もう一度カレンの事務所の人に話を聞きたいと思った俺は、反省を踏まえてある作戦をカレンと二人で考えた。名付けて[義妹の伊織をアイドル志望と見せかけて面接させちゃえ!!]作戦だ。 我ながらなんてバカっぽいとは思うのだが、男一人でアイドル事務所に足を2度も運ぶのはさすがに気が引けるし。今回は面接に来た妹の付き添いって感じで何とか事務所に入ってしまおうという事で。いやぁでも、伊織を説得するのに結構苦戦した。本人曰く「かわいくないから」「アイドルは好きだけど、なりたいとは思わないし」とか「学校に行けなくなるし」「お兄ちゃんの世話しなきゃいけないし」とかいろいろな理由をつけて断っていたのだ。
――兄としては可愛いと思うんだけどなぁ。本人には直接言えないけど。少し気になる理由が混ざってるけどとりあえず、今は気にいないでおこう。うん。
それでもここまで来てくれたのは、頑張って説得する俺がかわいそうに思ったのか「今回だけだよ?」って了解してくれたからだ。
――ありがとう義妹よ。
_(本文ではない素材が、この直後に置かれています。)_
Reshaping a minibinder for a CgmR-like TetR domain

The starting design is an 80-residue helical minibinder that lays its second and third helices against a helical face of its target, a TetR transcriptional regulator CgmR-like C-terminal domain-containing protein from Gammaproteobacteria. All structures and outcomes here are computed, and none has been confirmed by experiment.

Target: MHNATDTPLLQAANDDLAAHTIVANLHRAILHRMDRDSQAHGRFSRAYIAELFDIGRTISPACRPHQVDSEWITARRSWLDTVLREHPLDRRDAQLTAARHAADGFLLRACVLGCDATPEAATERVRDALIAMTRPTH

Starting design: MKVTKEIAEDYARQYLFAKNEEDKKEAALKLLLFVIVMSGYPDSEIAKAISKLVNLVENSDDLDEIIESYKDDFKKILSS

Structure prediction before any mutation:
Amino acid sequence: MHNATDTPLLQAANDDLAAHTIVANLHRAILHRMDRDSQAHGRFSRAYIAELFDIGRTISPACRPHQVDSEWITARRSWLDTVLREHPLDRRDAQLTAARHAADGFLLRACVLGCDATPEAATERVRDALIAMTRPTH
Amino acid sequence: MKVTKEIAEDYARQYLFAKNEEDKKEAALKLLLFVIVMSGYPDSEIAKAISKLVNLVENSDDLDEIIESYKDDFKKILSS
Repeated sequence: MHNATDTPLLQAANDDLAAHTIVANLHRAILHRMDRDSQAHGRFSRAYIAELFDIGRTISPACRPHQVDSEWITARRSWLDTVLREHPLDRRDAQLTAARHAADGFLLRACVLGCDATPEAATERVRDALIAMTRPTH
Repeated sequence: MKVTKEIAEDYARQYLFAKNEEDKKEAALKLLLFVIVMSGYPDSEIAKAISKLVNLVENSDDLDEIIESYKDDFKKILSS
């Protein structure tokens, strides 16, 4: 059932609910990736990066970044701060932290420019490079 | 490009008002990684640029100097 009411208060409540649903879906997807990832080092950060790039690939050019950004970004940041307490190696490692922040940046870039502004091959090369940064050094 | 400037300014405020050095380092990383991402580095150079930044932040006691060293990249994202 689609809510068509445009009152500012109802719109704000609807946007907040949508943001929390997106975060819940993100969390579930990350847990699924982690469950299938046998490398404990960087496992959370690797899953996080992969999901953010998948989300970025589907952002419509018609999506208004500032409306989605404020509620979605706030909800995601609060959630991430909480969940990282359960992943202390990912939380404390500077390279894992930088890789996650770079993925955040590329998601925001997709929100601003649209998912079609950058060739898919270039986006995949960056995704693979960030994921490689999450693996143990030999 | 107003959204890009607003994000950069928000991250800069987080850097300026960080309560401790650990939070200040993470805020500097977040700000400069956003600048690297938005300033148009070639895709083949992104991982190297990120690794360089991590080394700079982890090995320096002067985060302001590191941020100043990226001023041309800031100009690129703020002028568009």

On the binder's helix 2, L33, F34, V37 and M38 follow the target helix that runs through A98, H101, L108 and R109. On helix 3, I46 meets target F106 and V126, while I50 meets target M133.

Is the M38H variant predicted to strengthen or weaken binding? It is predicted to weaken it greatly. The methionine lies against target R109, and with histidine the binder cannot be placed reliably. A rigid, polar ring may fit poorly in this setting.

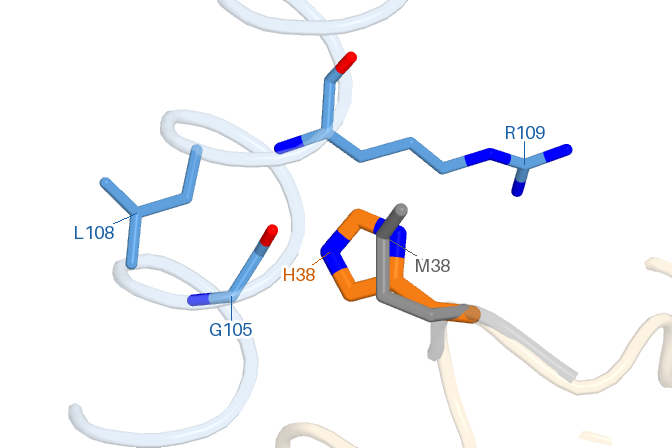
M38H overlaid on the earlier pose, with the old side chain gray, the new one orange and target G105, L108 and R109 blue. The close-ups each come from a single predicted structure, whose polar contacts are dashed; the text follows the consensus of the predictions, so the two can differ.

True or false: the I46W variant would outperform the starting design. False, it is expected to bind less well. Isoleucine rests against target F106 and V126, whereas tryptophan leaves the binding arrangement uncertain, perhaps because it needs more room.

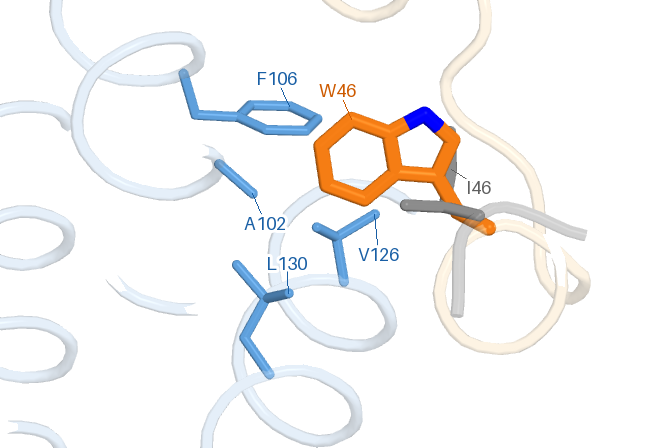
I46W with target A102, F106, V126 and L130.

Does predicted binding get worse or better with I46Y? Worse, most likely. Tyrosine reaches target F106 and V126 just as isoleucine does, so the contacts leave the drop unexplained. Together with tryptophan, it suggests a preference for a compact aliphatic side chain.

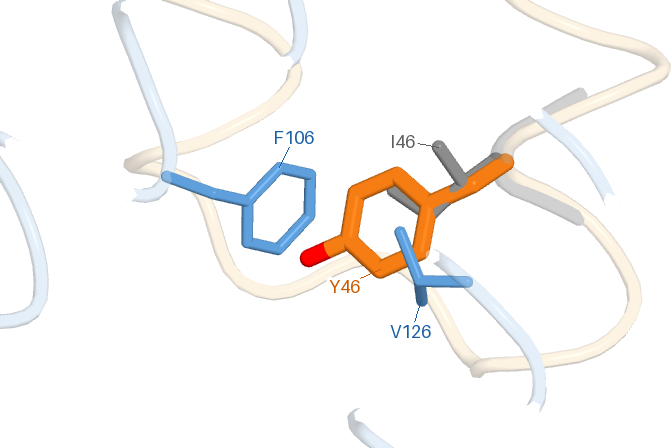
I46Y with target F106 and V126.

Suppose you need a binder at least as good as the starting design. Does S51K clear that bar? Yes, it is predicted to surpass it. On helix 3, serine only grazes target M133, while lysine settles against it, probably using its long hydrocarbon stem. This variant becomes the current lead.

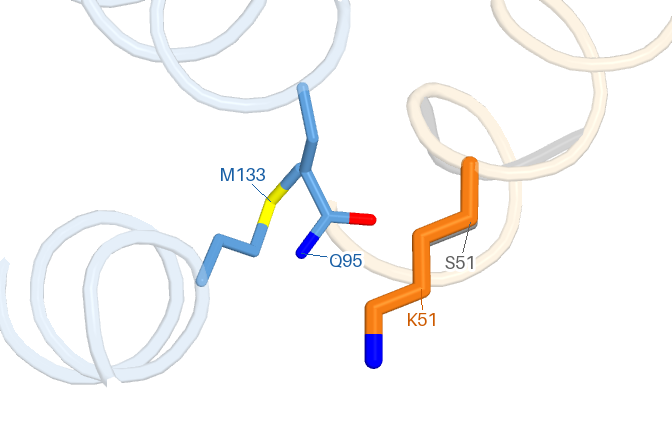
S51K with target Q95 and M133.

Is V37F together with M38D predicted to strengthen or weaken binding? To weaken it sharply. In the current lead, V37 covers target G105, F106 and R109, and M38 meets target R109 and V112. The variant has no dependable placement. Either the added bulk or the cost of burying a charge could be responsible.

でも俺のためじゃなくてカレンのためだからね? 言えないけど。
カレンの言う通りに話をしたら受付のお姉さんは案外楽に通してくれた。 会議室って書かれてる部屋に案内されて、担当者が来るまで少し待つようにとのことだった。「や、いらっしゃい。初めまして面接をするように言われた近藤と都築といいます」
数分後ドアを開けて入ってきた男性二人。割とがっしりした体格の人が近藤さんで、細身で背の高い眼鏡をした方が都築さんというらしい。 そしてこの都築さんという男の人がカレン達セカンドストリートのマネージャーでもある。 入ってきた二人を見て俺は床に目を落とした。決して恥ずかしいからとかじゃないけど、まぁ、少しはあるかな、それ以上に見たくないモノが見えてしまったからなのだが。意外なほど面接している雰囲気は和やかなまま過ぎていった。俺はなるべく見ないように聞かれたことにだけ、伊織が返答に困ったときにだけ返事をするようにした。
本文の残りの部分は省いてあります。